Does one continue in a straight line, where the walls are emblazoned with the names of German towns? Does one choose the path of exile, with the names of European and international cities written in their place? Or does one fork off on the axis of destruction, where the names are frighteningly familiar to all students of the Nazi genocide?

… Lublin Majdanek Treblinka …
Photograph: Simon Holloway

Curiously, the path that leads to annihilation also bisects with the paths leading to continuity and to exile, presaging the threat of destruction that faced those who were hiding and those who were fleeing at every step they took.

Each of the three paths culminated in a memorial space that was remarkable in so many ways. The path leading to the Holocaust concluded in the Holocaust Tower: a room lit only by natural light that flowed through a thin aperture, with no heating and with nothing to disrupt the smooth and textureless surface of the walls. A triangular cavity, stretching upwards to the roof, this was a dark space and a cold one.

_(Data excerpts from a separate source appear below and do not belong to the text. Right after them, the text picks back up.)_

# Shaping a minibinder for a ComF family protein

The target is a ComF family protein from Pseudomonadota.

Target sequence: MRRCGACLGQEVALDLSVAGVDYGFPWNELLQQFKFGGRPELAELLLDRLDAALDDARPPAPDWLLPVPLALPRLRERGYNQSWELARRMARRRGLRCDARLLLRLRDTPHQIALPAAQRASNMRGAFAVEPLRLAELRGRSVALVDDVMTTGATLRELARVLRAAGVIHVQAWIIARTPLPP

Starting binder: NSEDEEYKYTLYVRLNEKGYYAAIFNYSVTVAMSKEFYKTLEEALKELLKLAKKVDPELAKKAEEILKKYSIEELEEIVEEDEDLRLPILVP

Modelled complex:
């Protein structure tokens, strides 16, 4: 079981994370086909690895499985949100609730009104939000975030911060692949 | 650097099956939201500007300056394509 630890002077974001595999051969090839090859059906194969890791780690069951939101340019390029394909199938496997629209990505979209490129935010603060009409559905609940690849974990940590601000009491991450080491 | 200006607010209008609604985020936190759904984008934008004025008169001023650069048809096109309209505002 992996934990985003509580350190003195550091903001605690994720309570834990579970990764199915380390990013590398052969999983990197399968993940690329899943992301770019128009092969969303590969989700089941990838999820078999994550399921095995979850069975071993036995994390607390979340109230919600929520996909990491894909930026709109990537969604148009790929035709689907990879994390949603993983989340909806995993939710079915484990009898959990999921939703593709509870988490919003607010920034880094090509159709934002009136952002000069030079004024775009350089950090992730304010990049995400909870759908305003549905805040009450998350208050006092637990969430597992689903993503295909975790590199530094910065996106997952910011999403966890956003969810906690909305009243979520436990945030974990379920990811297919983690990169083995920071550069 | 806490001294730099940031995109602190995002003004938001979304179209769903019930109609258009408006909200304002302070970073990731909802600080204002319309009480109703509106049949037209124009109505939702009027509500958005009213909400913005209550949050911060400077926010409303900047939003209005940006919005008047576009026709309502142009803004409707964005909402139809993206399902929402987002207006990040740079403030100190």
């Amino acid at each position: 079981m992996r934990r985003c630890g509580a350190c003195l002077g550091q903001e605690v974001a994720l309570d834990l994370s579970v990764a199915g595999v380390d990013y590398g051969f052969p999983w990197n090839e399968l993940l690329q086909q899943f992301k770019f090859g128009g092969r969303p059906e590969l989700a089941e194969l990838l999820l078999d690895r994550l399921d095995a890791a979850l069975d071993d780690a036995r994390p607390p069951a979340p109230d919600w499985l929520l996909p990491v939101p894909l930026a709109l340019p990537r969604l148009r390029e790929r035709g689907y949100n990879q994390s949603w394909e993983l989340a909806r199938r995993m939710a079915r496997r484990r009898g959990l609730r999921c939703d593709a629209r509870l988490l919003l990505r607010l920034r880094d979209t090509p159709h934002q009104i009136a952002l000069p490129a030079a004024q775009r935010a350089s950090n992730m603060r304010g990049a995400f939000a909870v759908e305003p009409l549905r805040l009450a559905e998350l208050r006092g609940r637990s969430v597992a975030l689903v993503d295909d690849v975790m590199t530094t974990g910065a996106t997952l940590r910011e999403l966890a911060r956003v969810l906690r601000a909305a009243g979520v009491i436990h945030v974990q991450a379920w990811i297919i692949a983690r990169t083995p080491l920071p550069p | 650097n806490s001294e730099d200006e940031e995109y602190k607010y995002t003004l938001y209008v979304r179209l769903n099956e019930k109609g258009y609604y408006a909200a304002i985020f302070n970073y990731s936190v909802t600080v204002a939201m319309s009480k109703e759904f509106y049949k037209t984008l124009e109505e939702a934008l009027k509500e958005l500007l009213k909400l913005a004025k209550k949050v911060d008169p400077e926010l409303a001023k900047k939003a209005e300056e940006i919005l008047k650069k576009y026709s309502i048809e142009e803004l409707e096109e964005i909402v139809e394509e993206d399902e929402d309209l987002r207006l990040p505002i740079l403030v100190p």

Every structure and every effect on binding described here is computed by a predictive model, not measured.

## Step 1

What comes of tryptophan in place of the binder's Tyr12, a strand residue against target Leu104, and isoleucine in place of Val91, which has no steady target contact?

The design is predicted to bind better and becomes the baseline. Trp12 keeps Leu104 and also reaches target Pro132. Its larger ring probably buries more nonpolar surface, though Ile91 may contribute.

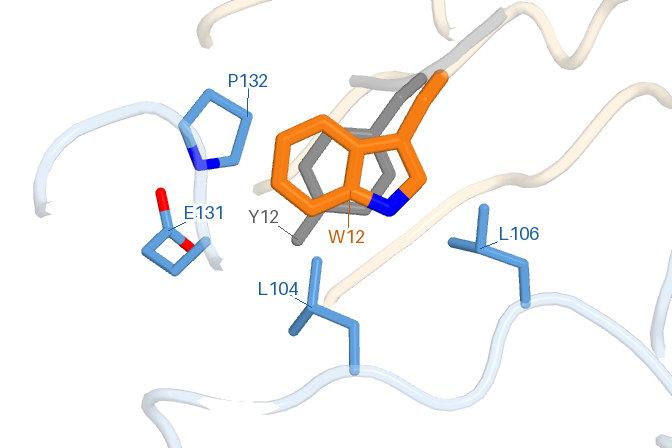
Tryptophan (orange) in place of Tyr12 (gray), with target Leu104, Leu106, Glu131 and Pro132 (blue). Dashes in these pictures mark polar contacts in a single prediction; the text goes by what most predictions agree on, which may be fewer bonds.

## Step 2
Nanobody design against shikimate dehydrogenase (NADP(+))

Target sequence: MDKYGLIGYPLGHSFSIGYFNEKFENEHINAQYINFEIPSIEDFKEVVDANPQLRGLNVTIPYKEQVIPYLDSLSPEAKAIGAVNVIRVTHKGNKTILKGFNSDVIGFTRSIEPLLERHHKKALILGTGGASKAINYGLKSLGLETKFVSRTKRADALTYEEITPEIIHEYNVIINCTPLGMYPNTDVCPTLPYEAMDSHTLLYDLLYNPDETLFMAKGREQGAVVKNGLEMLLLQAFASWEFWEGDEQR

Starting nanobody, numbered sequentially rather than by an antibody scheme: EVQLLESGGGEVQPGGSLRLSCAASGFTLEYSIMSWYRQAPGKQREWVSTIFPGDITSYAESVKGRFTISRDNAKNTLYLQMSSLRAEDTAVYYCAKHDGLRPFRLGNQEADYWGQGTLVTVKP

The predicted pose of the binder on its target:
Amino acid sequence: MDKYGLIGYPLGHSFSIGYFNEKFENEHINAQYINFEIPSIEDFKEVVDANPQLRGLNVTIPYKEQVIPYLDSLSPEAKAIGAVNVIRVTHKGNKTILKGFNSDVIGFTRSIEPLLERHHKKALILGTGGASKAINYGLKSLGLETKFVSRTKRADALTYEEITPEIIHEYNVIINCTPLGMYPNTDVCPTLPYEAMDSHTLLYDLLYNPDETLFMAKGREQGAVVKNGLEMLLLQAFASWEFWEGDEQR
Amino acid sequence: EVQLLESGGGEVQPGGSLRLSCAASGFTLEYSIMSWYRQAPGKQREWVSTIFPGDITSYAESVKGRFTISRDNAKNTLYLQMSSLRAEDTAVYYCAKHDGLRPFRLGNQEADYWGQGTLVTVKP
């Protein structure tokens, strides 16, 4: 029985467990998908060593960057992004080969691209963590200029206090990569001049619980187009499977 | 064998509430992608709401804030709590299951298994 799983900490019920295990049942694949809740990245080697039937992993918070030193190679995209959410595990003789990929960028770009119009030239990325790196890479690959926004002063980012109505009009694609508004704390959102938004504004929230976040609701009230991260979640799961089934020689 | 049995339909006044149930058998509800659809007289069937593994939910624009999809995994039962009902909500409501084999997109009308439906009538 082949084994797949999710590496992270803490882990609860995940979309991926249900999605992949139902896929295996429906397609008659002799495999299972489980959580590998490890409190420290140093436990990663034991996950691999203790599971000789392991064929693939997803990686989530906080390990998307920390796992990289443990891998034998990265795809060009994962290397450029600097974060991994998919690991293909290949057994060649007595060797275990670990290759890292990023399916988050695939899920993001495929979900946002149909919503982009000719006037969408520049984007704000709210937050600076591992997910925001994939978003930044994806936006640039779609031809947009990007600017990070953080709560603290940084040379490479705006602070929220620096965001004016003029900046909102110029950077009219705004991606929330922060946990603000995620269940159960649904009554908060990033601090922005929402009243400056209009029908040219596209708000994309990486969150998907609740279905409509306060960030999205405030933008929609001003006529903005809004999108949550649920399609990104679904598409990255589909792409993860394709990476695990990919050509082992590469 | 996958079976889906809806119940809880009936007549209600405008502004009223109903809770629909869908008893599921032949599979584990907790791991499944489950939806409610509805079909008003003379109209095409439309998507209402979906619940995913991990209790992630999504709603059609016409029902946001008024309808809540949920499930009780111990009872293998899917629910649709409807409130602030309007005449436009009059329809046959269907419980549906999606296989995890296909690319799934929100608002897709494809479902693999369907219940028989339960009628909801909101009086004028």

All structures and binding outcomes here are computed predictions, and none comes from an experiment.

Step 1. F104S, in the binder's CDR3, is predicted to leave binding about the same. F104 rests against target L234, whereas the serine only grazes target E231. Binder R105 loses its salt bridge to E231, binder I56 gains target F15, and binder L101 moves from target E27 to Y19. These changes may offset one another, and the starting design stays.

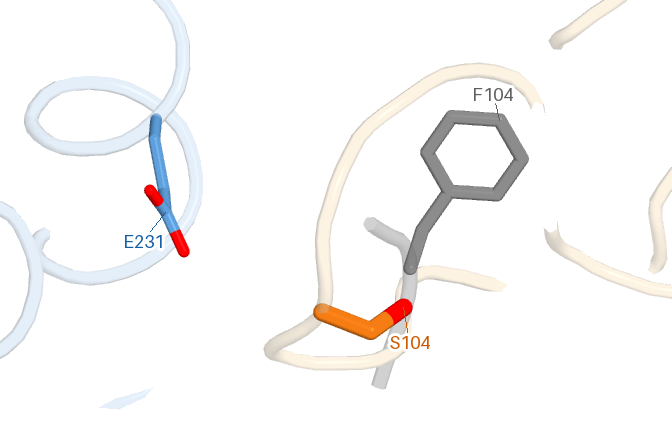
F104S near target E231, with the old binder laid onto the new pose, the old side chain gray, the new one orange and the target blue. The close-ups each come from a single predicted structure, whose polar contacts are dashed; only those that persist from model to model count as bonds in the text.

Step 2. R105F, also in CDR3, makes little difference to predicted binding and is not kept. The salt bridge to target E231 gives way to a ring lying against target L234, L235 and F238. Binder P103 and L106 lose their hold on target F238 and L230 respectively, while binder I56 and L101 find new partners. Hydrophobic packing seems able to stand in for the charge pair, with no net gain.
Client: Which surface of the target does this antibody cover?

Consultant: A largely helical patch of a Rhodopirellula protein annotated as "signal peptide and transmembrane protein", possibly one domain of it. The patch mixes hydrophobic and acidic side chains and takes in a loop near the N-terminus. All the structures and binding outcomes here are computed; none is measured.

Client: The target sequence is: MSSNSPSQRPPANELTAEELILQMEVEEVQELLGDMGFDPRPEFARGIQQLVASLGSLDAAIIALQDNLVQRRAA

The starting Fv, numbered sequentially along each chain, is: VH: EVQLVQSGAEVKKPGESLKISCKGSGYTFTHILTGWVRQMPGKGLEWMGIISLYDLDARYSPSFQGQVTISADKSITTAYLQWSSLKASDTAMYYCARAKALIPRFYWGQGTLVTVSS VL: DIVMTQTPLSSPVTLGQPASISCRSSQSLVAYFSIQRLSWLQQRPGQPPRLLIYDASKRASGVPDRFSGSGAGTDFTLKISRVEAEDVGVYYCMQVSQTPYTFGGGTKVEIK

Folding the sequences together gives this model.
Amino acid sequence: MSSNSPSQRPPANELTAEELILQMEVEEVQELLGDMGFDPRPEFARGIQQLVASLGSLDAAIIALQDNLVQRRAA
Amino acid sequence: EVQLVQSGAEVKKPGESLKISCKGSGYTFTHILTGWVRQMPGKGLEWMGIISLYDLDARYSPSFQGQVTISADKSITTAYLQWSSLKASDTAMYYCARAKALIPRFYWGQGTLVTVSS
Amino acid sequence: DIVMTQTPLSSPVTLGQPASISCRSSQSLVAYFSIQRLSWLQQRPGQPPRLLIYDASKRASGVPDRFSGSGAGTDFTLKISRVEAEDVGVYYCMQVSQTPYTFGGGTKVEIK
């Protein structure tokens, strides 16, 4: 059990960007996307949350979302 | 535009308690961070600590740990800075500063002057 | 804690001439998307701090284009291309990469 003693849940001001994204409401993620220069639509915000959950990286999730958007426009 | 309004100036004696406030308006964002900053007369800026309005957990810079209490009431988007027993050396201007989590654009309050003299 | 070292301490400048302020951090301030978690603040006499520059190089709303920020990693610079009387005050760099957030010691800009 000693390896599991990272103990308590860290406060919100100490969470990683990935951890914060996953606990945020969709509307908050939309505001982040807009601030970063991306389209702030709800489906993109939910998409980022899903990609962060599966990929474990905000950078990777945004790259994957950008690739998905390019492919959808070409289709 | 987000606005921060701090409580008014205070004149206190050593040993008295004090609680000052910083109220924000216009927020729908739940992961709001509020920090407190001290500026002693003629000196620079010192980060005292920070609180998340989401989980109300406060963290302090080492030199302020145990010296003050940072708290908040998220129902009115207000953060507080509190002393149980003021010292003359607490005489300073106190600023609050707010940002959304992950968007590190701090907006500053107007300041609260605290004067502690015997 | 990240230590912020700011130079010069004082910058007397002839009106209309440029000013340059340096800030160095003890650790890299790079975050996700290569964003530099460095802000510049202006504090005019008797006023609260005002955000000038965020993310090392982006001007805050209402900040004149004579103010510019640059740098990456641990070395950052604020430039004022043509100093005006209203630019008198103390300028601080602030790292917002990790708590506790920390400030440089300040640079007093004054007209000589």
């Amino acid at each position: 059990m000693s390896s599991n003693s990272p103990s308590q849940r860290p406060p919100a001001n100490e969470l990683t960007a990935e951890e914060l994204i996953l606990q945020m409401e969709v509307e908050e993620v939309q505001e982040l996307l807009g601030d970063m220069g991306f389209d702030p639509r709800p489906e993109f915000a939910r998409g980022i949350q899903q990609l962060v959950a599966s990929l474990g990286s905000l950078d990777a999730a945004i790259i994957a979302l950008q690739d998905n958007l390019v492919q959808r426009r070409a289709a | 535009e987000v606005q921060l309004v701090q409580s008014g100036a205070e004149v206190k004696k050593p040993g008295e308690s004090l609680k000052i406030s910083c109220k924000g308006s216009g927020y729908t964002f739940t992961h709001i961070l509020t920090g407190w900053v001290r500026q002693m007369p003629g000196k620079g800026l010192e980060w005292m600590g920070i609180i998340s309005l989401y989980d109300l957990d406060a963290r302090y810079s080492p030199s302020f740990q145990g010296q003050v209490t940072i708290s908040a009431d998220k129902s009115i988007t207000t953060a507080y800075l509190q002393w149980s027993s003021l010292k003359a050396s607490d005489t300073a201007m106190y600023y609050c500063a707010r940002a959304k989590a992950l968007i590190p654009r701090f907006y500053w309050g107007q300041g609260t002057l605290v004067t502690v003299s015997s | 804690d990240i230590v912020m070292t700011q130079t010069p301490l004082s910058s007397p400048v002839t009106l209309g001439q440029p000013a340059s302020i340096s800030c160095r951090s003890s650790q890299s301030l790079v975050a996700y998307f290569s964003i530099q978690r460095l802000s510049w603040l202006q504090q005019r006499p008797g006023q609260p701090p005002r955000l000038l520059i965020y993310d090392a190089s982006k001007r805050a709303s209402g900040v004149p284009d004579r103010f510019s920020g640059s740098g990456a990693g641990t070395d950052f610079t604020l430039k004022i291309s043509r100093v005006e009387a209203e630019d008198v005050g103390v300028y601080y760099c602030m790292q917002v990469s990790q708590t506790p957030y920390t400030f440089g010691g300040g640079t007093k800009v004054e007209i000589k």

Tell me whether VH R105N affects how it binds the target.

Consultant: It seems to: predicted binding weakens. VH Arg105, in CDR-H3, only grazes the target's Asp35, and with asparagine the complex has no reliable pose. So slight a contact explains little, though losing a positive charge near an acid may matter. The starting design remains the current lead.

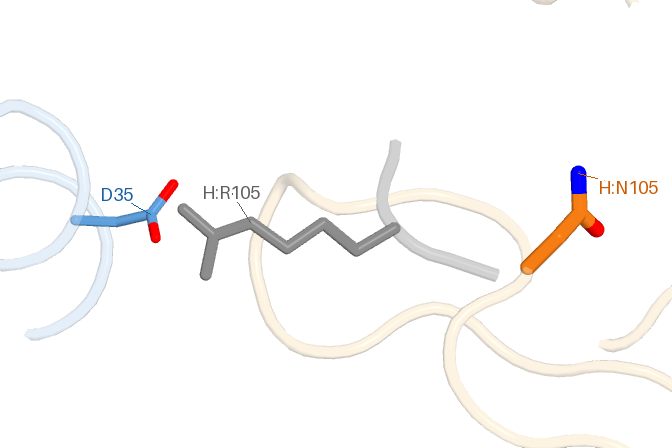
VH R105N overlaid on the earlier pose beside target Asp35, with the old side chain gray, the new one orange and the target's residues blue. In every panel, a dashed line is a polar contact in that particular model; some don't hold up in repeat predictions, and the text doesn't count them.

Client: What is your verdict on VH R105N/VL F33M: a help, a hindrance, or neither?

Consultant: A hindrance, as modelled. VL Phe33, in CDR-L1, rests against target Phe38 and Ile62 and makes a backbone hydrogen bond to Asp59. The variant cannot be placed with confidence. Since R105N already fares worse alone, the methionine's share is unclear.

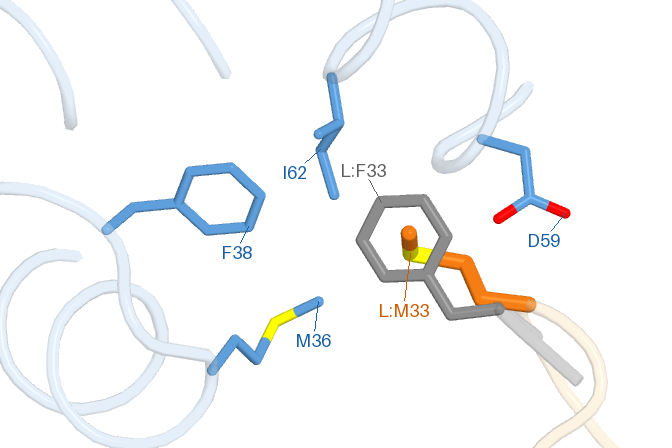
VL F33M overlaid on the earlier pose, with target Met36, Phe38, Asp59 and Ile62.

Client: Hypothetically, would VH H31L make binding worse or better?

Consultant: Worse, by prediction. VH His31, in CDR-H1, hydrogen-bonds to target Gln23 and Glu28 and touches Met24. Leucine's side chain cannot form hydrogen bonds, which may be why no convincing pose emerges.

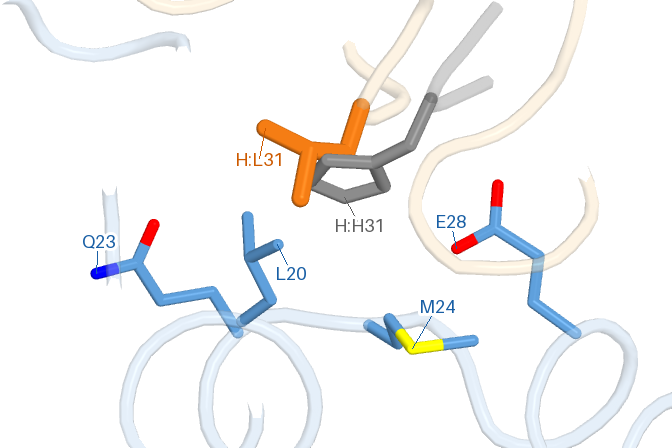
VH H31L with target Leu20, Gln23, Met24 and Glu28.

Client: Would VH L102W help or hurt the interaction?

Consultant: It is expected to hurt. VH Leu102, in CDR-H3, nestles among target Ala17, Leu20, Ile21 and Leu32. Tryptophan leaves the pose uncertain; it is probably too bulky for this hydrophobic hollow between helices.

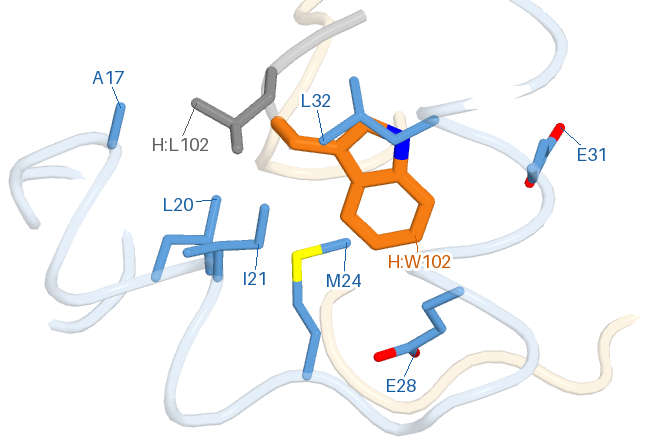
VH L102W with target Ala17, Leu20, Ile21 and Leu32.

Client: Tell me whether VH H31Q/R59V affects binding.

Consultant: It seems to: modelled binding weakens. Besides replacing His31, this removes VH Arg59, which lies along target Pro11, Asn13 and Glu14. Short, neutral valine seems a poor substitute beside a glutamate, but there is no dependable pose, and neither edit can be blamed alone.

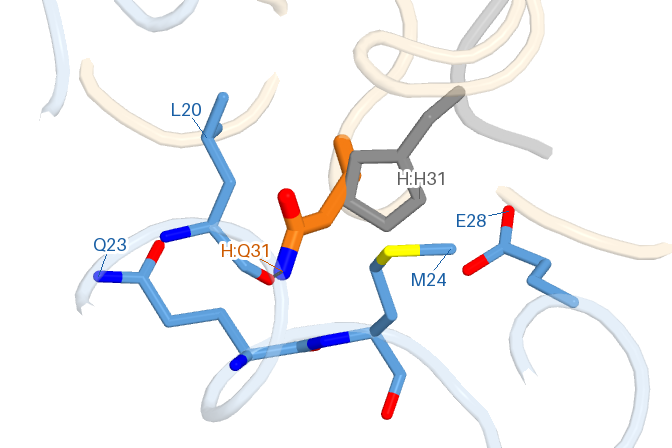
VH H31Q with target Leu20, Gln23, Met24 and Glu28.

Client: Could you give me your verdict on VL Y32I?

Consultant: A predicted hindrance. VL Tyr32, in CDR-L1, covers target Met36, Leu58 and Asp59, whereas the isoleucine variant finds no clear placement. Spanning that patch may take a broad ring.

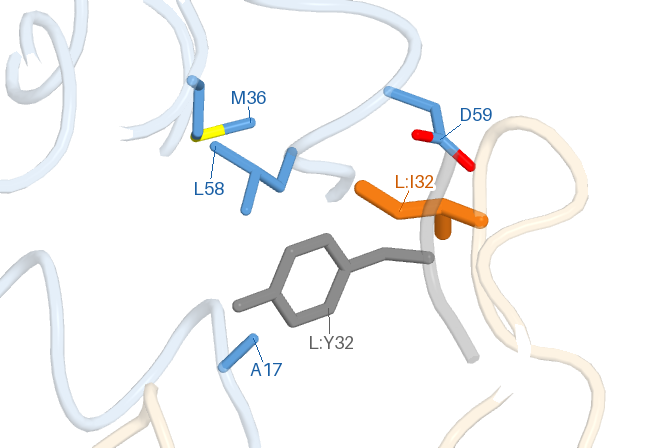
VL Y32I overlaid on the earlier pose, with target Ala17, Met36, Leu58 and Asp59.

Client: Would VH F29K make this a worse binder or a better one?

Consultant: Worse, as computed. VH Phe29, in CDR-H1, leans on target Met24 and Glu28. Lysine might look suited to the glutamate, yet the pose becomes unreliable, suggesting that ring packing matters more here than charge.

An alienating space.

The Holocaust Tower. A void.
Photograph: Howard Wolfers

The path leading to flight culminated in the Garden of Exiles. No photograph can do justice to this incredible space, in which 49 featureless slabs are arranged in a perfect geometrical square, but in which the ground tilts slightly on both axes, forcing one to stumble over its rocky and uneven surface. As Libeskind remarked, this is the only space in his memorial that is geometrically regular, but it is also the only space that our feet treat as uncertain.

From within the Garden of Exiles
Photograph: Howard Wolfers

Finally, and perhaps most controversially, is the culmination of the axis of constancy. A room, its floor littered with metal disks, each of which is cut crudely in the form of crying and shouting faces, it invites us to walk upon them – or to watch and to listen while others do. What does it mean? What is Libeskind saying? As with every aspect of this incredible memorial, we felt that it permits of so many interpretations.

“The Memory Void”
Photograph: Simon Holloway
Standing Still
Photograph: Sandra Barrkman

In some ways this was our shortest day so far, but in others it feels perhaps the longest. There are so many empty spaces within this city, and it is fitting that there are so many voids within its most celebrated memorial.

In the afternoon, before going out for dinner as a group, we enjoyed a boat cruise of Berlin’s waterway. Observing the other people on the boat, and considering the sights on either side of the canal, we really got a sense of just how many different ways there are to experience this city. The site of Germany’s persecution of its Jews is but one of a number of intersecting histories that cut across the tapestry that is Berlin.